The proliferation of biobanks presents researchers and providers with an almost overwhelming amount of information, and resources, such as machine learning, are allowing rheumatologists in Japan and the United States to harness the data to answer some important questions in the treatment of rheumatic disease.
Investigators will describe developments and present new data during Genotype to Phenotype: Towards Integration of Genetics and Clinical Medicine on Wednesday, Nov. 15, from 8–9 a.m. PT in Room 31A-C of the San Diego Convention Center. The session will be available on demand within 24 hours for registered ACR Convergence 2023 participants.
“Traditionally when we conducted genetic association studies, we would have a cohort with a few phenotypes or outcomes to study. Biobanks with both genetic data and clinical data from electronic health records (EHRs) on millions of patients give us the opportunity to study the relationship between genes and multiple conditions or phenotypes,” said Katherine Liao, MD, MPH, Associate Physician at Brigham and Women’s Hospital and Associate Professor of Medicine and Bioinformatics at Harvard Medical School in Boston, who will discuss leveraging hospital-based biobanks and machine learning for personalized medicine for those living with rheumatic disease.
Dr. Liao will present new data from the VA Million Veteran Program, which investigated the association between millions of genetic variants and over 2,000 health characteristics in 800,000 veterans.
“I plan to distill out some of our rheumatic and muscular data to show how large biobanks can be used to inform us about rheumatic disease and provide some hypothesis-generating data for the audience,” added Dr. Liao, Past Chair of the ACR Research and Publications Subcommittee, which provided guidance for the ACR’s Rheumatology Informatics System for Effectiveness (RISE) registry, the largest EHR-enabled rheumatology registry in the U.S.

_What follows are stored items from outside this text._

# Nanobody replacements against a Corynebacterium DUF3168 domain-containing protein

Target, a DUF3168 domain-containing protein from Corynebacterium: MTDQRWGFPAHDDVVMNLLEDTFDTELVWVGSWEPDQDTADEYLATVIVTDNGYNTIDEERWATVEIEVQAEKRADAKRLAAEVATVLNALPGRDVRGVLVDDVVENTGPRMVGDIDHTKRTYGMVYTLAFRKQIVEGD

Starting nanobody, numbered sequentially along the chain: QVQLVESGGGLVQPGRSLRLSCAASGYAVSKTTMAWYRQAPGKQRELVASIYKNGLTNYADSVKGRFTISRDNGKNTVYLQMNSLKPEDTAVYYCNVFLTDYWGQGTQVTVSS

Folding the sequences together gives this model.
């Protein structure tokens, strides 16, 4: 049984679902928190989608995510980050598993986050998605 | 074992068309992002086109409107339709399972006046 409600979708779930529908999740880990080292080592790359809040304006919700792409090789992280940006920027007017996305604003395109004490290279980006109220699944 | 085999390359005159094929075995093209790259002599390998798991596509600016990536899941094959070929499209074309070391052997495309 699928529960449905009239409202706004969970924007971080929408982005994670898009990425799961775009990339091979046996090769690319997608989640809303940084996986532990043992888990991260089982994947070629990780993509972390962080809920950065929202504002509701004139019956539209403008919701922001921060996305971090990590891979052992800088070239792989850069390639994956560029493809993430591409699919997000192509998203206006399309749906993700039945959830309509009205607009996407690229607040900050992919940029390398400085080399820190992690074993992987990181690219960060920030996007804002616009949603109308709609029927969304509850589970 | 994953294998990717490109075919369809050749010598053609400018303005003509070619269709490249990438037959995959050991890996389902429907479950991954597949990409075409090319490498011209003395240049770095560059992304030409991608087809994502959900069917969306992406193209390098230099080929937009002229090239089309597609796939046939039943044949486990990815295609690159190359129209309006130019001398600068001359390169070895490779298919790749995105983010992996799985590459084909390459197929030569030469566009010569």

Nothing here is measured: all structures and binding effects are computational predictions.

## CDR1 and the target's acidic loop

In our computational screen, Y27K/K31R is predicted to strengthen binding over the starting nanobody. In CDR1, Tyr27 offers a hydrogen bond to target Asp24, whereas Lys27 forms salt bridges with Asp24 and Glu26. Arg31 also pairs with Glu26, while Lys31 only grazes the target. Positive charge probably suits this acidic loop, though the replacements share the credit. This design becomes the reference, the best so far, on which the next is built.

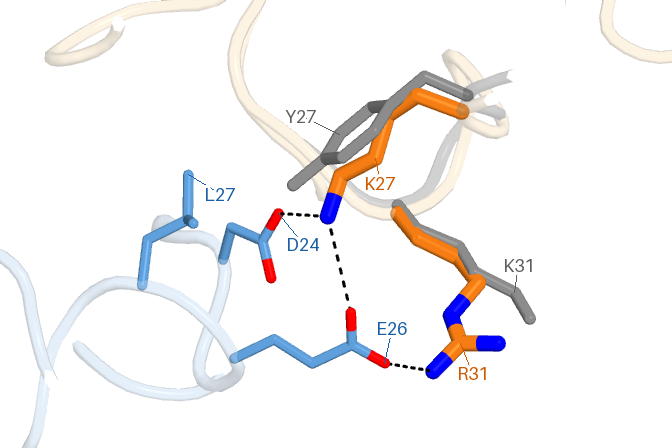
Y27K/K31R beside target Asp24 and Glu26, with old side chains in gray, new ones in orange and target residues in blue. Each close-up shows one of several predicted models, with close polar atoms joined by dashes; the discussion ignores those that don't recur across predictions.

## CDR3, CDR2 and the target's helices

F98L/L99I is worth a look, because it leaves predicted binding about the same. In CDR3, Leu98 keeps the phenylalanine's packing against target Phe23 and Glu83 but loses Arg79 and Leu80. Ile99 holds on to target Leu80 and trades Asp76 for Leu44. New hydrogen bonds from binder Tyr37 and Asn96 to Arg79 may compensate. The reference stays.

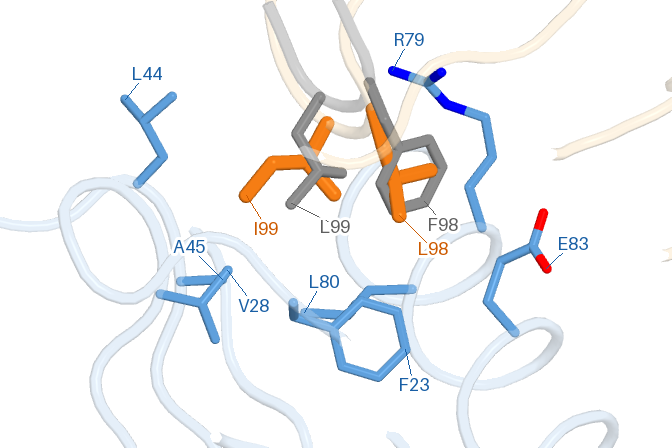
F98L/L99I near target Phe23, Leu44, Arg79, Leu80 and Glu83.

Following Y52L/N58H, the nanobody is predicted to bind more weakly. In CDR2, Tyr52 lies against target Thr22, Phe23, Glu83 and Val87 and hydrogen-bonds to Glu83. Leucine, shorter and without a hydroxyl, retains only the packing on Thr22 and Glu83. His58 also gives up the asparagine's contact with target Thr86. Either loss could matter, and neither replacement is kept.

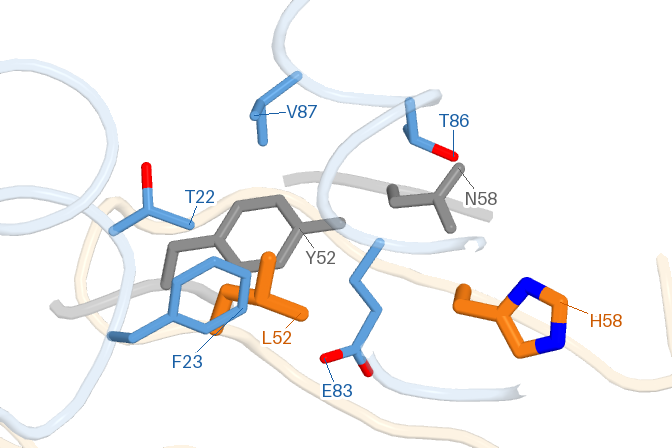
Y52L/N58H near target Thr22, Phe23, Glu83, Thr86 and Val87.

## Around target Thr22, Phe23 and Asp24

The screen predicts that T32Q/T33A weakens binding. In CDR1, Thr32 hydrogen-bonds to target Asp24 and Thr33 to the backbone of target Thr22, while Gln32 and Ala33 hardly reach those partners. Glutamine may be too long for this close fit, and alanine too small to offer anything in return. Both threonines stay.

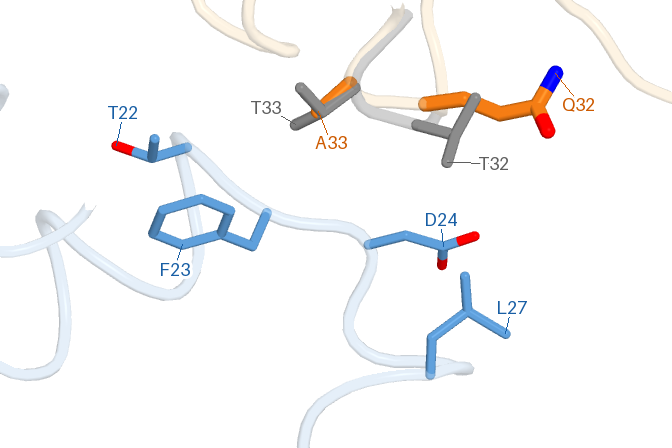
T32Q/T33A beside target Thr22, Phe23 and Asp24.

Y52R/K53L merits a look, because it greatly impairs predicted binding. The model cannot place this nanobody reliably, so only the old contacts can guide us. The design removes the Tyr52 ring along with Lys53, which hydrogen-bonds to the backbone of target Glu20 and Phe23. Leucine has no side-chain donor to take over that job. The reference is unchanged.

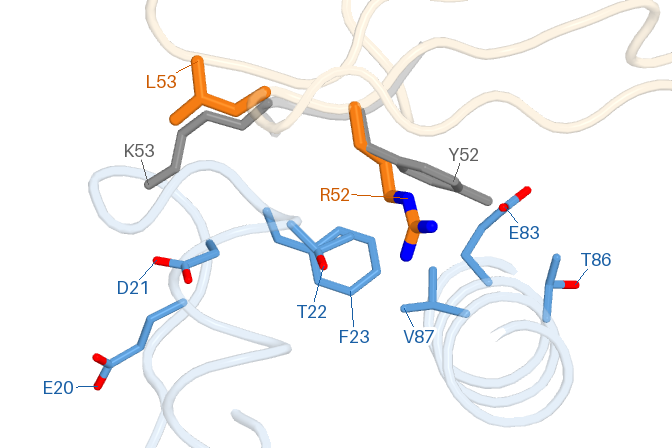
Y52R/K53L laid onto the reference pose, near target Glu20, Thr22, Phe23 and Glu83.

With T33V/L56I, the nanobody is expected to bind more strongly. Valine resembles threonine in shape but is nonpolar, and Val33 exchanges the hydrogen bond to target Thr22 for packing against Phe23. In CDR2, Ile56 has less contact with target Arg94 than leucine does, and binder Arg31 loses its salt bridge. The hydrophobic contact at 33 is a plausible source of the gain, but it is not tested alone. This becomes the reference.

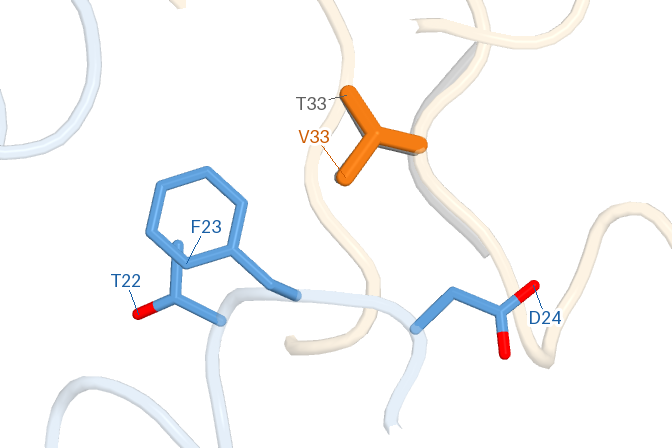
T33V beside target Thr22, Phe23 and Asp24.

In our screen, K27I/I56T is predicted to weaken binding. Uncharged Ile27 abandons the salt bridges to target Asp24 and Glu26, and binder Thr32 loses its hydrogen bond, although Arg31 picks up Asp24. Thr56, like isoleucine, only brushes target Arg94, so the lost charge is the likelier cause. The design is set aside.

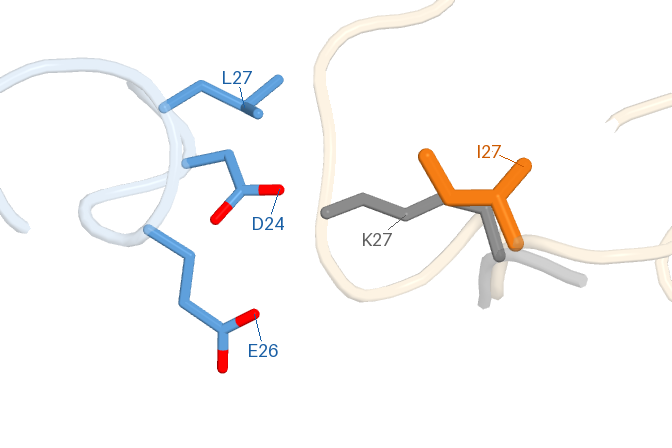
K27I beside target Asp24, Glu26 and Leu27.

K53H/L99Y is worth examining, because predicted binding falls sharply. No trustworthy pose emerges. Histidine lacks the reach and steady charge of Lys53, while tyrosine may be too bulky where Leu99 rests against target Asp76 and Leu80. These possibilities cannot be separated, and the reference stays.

“In rheumatoid arthritis (RA) we have a lot of effective treatments, such as abatacept, etanercept, and tocilizumab, but we have very little information on which treatment will be most effective for which patient. In the EHR, we have data on the treatments that each patient was prescribed or tried,” Dr. Liao explained.
Researchers were able to identify 3,000 unique paths or sequences of medications tried in a sample of 5,600 patients.

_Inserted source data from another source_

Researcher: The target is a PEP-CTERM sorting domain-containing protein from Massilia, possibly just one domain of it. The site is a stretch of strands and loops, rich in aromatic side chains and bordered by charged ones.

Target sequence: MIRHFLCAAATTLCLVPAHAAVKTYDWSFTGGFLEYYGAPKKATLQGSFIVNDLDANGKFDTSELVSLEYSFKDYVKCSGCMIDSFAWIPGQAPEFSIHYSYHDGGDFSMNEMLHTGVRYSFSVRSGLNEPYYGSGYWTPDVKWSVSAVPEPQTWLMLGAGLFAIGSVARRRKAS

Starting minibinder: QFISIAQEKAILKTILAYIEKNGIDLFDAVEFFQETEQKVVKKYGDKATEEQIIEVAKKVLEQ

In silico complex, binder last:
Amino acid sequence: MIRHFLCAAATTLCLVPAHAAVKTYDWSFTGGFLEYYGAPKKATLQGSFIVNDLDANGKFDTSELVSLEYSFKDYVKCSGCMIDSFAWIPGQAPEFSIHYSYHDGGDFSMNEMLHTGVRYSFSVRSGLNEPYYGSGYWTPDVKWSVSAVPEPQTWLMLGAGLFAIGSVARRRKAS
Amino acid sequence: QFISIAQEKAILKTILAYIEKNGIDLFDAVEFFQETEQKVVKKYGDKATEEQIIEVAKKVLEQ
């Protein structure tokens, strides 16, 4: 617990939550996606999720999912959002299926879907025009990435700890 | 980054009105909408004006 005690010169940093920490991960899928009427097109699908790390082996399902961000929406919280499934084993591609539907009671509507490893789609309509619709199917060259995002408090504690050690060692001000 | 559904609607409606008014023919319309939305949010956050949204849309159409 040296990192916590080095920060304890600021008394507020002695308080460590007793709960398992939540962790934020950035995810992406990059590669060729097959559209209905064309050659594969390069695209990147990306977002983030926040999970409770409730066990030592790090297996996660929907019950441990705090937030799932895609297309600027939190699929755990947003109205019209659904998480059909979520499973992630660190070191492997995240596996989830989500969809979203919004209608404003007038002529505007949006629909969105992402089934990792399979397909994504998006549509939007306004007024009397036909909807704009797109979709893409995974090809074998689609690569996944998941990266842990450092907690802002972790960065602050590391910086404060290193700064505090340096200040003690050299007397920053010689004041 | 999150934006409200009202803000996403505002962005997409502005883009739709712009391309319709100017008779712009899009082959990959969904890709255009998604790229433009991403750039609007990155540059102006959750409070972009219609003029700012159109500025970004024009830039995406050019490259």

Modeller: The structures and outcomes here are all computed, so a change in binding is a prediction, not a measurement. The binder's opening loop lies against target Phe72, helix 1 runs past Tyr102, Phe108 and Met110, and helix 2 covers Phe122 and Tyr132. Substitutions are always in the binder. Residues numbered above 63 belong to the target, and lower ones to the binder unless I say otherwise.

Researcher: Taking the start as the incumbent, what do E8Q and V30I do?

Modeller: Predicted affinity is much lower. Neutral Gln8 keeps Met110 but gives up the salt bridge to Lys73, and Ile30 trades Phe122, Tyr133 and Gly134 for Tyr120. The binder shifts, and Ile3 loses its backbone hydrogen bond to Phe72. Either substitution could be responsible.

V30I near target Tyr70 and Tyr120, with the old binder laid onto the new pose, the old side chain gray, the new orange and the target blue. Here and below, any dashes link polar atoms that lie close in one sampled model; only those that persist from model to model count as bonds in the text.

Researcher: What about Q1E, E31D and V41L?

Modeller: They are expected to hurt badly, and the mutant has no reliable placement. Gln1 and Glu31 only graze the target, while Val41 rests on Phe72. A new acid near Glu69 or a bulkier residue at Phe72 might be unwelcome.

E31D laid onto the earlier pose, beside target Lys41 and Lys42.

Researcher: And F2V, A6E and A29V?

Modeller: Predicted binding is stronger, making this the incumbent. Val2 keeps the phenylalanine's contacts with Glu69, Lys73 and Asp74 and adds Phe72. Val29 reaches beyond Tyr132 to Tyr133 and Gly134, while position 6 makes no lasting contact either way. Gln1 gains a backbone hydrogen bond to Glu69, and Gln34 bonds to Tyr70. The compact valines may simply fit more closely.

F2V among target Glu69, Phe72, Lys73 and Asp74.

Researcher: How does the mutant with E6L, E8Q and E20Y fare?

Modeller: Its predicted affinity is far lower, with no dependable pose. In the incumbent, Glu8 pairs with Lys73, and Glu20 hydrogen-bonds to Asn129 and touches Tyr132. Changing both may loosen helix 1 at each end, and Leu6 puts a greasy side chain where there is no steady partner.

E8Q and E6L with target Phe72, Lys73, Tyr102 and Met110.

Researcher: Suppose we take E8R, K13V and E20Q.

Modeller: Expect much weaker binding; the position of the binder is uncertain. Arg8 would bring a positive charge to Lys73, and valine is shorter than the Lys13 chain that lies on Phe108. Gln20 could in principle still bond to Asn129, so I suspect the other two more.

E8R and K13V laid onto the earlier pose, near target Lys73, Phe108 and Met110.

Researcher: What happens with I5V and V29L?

“Our first step was to understand whether patients could be grouped by the medications they tried and ultimately stayed on,” Dr. Liao said. “Our next step is to understand whether genetics can help us understand which medication sequence path a patient is more likely to take.”
Yukinori Okada, MD, PhD, Professor at the University of Tokyo and Osaka University, Japan, will explain how statistical genetics can elucidate biology and personalized medicine in rheumatology.
“We want to show how the Japanese College of Radiology (JCR) and the ACR collaborate to present the latest results in the same field in immunotherapy and briefly introduce how human genetics and trans-omics have been contributing to elucidating the biology of RA,” said Dr. Okada, who is also a past member of the JCR’s Committee for International Communications.
Dr. Okada will present data from last year’s landmark “Multi-ancestry genome-wide association analyses identify novel genetic mechanisms in rheumatoid arthritis,” published in Nature Genetics, which explored more than 150 genetic variants associated with RA in more than 270,000 individuals.
Dr. Okada also expects to present new data.
“We’re not just explaining our previous publications, but also showing new possibilities to encourage more young people who have an interest in this field, who expect more collaboration,” he explained.